見出し画像

おばあちゃんの味

 私はおばあちゃんの炊くひじきが大好きな小学生だった。甘くて濃くてご飯と最高に合うひじきを6年間で100キロは食べた気がする。中学生になる頃にはすっかり「ひじき=美味しい」が出来上がっていたから、スーパーの惣菜コーナーで見かけたひじきにも当然手が伸びた。

 そして、家に帰って皿に出して食べてみて「あれ?」と首を傾げた。

 あんまり美味しくない……⁇ というか、知ってる味と違う!

 あのときのひじきの味は、世の中のひじきは全てあの味だと思っていた私にとってはあまりに衝撃的な出来事で、今でもはっきり思い出せる。他にも同じ中学生の頃、友達と弁当のおかずに入れてもらっていた卵焼きを交換して互いに

「味が全然違うね……」

と言い合ったこともあった。なんとなく友達の家の卵焼きはだしの味がした。友達曰く私の家の卵焼きは甘かったらしい。同じ卵焼きを食べていても味は全然違う。私は甘い卵焼き、友達はだしの効いた卵焼きを食べて大人になっていく。私と友達は仲が良いけれど、全く別の人間なんだなという実感が急に湧いた。

 おばあちゃんは最近YouTubeで料理動画をよくみているようで、食卓にはまれに知らない料理があがるし、知っている料理の味は少しずつ変わっている。おばあちゃんは鹿児島県出身で濃い味付けをよくしていたから、私は少し物足りなく感じている。有名なYouTuberのレシピの分量通りらしいが、フォロワー0人のおばあちゃんの味の方が私は美味しいと思う。

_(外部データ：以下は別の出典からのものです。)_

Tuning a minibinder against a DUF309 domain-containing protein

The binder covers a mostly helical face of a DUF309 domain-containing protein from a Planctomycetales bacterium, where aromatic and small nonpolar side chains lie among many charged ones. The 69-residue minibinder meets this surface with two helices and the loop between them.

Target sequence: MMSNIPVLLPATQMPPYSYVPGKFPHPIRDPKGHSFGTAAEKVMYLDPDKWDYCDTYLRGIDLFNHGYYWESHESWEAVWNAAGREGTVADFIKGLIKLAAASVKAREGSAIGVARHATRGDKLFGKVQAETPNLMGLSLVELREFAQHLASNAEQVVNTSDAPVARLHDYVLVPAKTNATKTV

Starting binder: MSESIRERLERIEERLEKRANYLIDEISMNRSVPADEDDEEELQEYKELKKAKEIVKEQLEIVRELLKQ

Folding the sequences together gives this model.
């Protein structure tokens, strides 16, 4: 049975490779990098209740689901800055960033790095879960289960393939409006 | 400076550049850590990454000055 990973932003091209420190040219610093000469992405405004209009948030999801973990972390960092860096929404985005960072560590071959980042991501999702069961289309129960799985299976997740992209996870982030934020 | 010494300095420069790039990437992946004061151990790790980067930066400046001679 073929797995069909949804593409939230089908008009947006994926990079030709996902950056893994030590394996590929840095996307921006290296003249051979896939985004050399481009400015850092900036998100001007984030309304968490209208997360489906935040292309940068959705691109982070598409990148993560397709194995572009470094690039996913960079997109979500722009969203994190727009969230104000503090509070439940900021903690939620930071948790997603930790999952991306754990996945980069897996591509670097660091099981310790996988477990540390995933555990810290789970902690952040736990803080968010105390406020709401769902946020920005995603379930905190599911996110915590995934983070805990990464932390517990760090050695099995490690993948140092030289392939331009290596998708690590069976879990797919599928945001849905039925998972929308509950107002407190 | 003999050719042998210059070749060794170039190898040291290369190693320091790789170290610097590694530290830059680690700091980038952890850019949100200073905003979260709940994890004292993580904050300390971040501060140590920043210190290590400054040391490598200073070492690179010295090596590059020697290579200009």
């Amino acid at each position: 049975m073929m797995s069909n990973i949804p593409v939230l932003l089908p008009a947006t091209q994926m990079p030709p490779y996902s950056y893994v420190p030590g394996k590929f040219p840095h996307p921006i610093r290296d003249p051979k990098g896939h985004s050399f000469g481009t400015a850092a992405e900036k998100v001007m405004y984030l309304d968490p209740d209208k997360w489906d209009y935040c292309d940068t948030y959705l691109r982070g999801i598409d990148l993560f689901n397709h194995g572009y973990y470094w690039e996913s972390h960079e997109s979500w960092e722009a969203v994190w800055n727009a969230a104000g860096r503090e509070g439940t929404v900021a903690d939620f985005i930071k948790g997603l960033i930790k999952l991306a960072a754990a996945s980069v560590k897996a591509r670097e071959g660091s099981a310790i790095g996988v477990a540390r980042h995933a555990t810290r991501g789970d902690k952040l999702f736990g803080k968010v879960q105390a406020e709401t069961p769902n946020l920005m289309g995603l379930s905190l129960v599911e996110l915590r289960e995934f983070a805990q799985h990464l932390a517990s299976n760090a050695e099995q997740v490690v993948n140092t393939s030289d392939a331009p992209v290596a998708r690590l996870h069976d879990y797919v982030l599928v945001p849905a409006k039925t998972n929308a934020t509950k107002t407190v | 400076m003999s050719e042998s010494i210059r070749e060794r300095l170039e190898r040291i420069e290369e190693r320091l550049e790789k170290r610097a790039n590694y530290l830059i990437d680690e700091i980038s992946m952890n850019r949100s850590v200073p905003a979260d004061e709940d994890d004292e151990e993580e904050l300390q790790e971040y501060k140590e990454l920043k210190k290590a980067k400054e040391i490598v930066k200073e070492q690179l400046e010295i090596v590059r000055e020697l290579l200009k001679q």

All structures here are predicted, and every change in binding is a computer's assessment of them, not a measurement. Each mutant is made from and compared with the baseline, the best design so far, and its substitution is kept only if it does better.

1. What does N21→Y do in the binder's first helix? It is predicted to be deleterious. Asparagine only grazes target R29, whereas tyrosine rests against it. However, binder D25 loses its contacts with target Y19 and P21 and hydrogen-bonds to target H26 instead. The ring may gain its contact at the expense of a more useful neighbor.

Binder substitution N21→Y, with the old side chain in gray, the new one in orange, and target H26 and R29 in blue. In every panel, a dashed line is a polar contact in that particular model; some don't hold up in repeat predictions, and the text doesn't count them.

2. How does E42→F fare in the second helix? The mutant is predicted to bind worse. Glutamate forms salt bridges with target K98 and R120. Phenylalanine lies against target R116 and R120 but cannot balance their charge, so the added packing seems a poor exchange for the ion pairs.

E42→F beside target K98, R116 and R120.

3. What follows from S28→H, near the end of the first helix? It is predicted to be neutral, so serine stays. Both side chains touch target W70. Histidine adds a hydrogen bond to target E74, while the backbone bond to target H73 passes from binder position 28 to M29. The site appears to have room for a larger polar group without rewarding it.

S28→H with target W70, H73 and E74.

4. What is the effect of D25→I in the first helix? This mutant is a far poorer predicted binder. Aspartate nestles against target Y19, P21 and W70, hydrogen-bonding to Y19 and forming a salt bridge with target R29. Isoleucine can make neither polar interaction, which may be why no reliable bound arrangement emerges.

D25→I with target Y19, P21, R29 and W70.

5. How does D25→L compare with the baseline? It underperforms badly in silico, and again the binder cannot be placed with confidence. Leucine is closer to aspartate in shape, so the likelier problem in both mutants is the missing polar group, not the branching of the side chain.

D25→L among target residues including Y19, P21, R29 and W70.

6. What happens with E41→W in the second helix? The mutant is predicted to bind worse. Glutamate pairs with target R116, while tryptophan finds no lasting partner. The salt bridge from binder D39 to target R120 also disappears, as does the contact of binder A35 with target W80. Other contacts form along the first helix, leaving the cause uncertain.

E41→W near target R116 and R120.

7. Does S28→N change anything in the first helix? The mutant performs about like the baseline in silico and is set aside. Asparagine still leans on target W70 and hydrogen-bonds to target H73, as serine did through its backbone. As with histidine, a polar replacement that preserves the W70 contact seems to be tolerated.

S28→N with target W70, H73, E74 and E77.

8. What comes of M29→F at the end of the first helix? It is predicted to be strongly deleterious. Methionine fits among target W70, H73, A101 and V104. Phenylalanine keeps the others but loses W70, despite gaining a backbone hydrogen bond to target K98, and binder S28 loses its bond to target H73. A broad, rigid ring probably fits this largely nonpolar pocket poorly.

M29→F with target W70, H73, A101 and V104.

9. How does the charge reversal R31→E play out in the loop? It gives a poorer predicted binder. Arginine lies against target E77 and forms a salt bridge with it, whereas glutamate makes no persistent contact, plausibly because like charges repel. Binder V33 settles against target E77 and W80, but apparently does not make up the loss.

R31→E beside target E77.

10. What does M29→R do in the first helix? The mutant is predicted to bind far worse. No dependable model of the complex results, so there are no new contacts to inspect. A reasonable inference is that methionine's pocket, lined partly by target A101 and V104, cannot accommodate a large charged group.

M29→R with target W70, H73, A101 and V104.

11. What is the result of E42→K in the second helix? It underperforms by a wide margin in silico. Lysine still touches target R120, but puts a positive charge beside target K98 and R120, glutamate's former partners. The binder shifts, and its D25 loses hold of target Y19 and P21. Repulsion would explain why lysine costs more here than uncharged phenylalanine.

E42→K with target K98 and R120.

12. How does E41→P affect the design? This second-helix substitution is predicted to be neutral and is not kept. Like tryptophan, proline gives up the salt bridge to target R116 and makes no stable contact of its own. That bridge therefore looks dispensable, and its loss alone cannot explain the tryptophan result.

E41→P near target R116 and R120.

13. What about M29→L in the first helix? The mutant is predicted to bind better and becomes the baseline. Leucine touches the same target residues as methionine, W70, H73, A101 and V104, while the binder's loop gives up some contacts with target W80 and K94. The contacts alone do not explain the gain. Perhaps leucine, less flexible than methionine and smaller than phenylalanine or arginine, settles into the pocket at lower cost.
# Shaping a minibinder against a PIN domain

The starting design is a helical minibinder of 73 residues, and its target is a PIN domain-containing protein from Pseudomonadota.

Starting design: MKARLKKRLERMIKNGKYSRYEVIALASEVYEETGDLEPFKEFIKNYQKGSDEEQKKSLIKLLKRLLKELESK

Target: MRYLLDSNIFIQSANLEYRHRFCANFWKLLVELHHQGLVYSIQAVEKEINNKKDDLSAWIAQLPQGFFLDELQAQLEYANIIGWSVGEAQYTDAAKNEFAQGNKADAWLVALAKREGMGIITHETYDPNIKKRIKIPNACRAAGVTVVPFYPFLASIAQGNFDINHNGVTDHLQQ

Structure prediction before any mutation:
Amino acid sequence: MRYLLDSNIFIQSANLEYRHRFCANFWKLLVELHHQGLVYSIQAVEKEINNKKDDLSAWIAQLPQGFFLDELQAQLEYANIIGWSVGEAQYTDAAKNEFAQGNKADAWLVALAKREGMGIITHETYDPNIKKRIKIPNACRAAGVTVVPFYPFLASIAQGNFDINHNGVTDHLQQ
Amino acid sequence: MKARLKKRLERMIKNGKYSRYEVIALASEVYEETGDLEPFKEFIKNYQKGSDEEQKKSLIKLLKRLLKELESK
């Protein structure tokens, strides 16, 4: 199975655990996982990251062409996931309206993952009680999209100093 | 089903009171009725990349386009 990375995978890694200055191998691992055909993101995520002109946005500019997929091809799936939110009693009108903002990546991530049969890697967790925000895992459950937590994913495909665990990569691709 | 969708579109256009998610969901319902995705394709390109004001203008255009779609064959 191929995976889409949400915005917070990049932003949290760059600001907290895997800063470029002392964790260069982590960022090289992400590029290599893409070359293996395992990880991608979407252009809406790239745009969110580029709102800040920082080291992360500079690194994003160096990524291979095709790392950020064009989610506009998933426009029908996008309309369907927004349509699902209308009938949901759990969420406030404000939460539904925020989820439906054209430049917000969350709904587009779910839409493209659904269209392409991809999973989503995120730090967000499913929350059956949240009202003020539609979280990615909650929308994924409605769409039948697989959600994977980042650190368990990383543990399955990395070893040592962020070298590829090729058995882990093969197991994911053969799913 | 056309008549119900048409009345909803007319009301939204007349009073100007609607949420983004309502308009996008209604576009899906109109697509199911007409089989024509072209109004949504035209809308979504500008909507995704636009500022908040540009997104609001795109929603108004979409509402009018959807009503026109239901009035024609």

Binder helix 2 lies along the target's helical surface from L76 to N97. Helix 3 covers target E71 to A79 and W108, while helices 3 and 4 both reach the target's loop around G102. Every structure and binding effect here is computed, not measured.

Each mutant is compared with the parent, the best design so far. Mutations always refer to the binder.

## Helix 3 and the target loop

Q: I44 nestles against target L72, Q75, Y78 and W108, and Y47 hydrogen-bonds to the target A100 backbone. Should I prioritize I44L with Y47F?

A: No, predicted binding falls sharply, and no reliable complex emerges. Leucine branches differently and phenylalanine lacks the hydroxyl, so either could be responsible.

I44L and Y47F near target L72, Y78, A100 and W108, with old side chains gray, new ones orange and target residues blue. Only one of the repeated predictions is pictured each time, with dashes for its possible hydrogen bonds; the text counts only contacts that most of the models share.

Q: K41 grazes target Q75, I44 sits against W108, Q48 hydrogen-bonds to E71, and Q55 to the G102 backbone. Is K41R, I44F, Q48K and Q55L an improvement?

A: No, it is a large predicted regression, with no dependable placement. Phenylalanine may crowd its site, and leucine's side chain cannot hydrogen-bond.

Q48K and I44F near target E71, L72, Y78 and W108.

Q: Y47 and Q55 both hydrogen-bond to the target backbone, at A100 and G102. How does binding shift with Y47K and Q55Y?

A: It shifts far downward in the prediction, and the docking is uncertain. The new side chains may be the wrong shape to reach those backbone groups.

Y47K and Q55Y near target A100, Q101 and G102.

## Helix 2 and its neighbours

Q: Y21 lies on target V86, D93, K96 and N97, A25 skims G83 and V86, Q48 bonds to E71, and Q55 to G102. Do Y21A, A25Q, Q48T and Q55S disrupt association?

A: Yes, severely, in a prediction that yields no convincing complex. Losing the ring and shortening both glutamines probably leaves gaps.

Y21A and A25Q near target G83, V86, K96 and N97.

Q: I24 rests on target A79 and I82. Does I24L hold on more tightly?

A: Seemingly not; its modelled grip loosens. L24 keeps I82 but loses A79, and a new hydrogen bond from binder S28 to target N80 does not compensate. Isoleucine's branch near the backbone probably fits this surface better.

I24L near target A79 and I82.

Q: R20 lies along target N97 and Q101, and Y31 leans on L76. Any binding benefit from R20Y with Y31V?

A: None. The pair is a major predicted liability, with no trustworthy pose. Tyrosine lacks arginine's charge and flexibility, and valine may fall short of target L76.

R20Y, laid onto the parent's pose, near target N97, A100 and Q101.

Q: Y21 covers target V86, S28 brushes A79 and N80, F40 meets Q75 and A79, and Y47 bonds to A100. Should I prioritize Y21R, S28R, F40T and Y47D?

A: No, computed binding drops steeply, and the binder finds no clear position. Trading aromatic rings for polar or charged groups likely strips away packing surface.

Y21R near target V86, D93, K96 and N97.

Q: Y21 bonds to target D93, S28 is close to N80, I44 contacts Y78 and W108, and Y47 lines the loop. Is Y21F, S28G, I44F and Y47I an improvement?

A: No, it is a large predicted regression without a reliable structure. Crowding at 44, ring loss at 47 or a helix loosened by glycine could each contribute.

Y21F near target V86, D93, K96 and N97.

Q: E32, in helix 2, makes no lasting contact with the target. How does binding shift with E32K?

 惣菜の味も料理系YouTuberの味も、私にとってはしっくりこない味だった。私の中ではおばあちゃんの味が一番で、それはきっと今後も変わらない。ただ、おばあちゃんの料理を食べられる期間はきっともう長くない。いつか私は当たり前のようにおばあちゃんの味じゃない味を食べて生きていくようになる。仕方ないことだけど、時々とても寂しくなる。思い出の味、おふくろの味に涙する大人を昔のテレビ番組で見たことがあった。
 たかが味、されど味。この人が生きていなければ食べられない味。

この味を一生覚えていようと強く思いながら私は今日も晩御飯を食べる。

この記事が気に入ったらサポートをしてみませんか?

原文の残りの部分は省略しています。